What to produce:
Using the data below, output the first line and every line after it up to and including the line containing "The predicted pose", exactly as written and with nothing added.

Entries supplied:
▼

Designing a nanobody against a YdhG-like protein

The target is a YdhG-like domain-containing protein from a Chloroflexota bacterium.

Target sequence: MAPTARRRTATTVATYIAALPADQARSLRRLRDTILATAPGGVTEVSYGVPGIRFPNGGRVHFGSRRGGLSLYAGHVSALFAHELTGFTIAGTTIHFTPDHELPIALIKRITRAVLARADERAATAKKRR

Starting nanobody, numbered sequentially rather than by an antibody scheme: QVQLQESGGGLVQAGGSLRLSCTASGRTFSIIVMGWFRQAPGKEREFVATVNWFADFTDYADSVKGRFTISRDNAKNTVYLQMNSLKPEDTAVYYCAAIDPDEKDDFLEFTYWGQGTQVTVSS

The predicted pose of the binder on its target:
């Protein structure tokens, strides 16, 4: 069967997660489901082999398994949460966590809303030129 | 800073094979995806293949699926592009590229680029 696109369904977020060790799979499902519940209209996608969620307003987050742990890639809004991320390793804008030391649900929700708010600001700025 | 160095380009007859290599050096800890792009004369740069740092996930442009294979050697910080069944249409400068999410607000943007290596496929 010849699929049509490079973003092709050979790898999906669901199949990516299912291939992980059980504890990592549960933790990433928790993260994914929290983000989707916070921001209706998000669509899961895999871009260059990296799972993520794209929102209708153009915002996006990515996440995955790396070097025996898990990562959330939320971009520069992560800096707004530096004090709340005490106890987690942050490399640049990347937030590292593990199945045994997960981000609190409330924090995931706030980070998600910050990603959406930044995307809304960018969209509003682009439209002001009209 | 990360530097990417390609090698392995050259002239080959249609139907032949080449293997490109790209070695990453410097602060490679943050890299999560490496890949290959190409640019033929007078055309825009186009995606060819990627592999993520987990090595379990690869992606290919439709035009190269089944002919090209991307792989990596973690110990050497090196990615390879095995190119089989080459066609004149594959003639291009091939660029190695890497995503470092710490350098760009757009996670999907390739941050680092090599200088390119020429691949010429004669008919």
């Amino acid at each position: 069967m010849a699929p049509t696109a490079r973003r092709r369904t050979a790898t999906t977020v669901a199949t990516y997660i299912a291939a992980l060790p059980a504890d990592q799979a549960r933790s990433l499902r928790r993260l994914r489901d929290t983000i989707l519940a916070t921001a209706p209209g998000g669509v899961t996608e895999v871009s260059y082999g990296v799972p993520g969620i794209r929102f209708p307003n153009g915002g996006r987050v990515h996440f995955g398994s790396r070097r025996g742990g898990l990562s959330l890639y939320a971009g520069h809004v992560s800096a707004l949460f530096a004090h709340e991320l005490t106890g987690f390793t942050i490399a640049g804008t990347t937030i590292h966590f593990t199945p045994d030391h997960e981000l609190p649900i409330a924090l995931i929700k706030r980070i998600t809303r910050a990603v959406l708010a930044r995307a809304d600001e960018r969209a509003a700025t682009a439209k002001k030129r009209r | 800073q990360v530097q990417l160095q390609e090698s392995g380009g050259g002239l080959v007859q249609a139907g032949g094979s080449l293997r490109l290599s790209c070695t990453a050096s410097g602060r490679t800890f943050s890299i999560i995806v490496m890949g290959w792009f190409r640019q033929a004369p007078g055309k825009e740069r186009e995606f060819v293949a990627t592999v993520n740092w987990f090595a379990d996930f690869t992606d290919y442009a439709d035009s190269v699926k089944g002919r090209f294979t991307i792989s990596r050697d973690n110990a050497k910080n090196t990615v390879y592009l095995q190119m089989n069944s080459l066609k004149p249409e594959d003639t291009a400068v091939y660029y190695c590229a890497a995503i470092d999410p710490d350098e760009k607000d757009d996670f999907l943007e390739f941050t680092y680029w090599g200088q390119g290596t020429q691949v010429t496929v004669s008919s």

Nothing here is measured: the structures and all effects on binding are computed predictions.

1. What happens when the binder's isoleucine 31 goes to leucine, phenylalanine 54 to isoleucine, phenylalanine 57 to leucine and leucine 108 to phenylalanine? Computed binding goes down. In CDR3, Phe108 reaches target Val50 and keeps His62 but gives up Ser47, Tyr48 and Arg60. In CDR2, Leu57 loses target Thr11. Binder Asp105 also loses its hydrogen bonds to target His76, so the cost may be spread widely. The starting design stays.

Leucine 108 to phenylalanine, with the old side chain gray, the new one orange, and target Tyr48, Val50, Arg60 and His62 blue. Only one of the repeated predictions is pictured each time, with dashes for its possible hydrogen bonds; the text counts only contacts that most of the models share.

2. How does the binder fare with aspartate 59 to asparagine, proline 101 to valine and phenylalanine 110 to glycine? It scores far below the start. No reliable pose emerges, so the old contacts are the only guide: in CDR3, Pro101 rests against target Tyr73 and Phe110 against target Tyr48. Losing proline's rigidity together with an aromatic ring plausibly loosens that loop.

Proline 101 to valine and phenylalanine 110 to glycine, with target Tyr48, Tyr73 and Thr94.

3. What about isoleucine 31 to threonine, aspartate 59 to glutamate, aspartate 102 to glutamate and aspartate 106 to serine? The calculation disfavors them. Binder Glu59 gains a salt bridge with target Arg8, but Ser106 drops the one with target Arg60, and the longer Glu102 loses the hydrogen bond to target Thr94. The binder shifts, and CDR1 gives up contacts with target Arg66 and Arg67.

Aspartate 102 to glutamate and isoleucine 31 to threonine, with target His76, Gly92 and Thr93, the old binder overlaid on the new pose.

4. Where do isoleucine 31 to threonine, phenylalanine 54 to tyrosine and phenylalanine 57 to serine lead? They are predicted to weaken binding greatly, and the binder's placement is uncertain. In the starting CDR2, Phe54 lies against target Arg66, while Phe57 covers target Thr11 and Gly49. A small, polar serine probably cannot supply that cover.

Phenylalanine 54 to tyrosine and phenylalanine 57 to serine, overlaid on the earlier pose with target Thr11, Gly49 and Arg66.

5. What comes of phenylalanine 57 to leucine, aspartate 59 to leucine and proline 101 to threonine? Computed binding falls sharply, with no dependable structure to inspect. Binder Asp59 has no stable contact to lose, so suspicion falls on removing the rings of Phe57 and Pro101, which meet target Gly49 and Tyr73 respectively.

▲

Exercise output:
Designing a nanobody against a YdhG-like protein

The target is a YdhG-like domain-containing protein from a Chloroflexota bacterium.

Target sequence: MAPTARRRTATTVATYIAALPADQARSLRRLRDTILATAPGGVTEVSYGVPGIRFPNGGRVHFGSRRGGLSLYAGHVSALFAHELTGFTIAGTTIHFTPDHELPIALIKRITRAVLARADERAATAKKRR

Starting nanobody, numbered sequentially rather than by an antibody scheme: QVQLQESGGGLVQAGGSLRLSCTASGRTFSIIVMGWFRQAPGKEREFVATVNWFADFTDYADSVKGRFTISRDNAKNTVYLQMNSLKPEDTAVYYCAAIDPDEKDDFLEFTYWGQGTQVTVSS

The predicted pose of the binder on its target:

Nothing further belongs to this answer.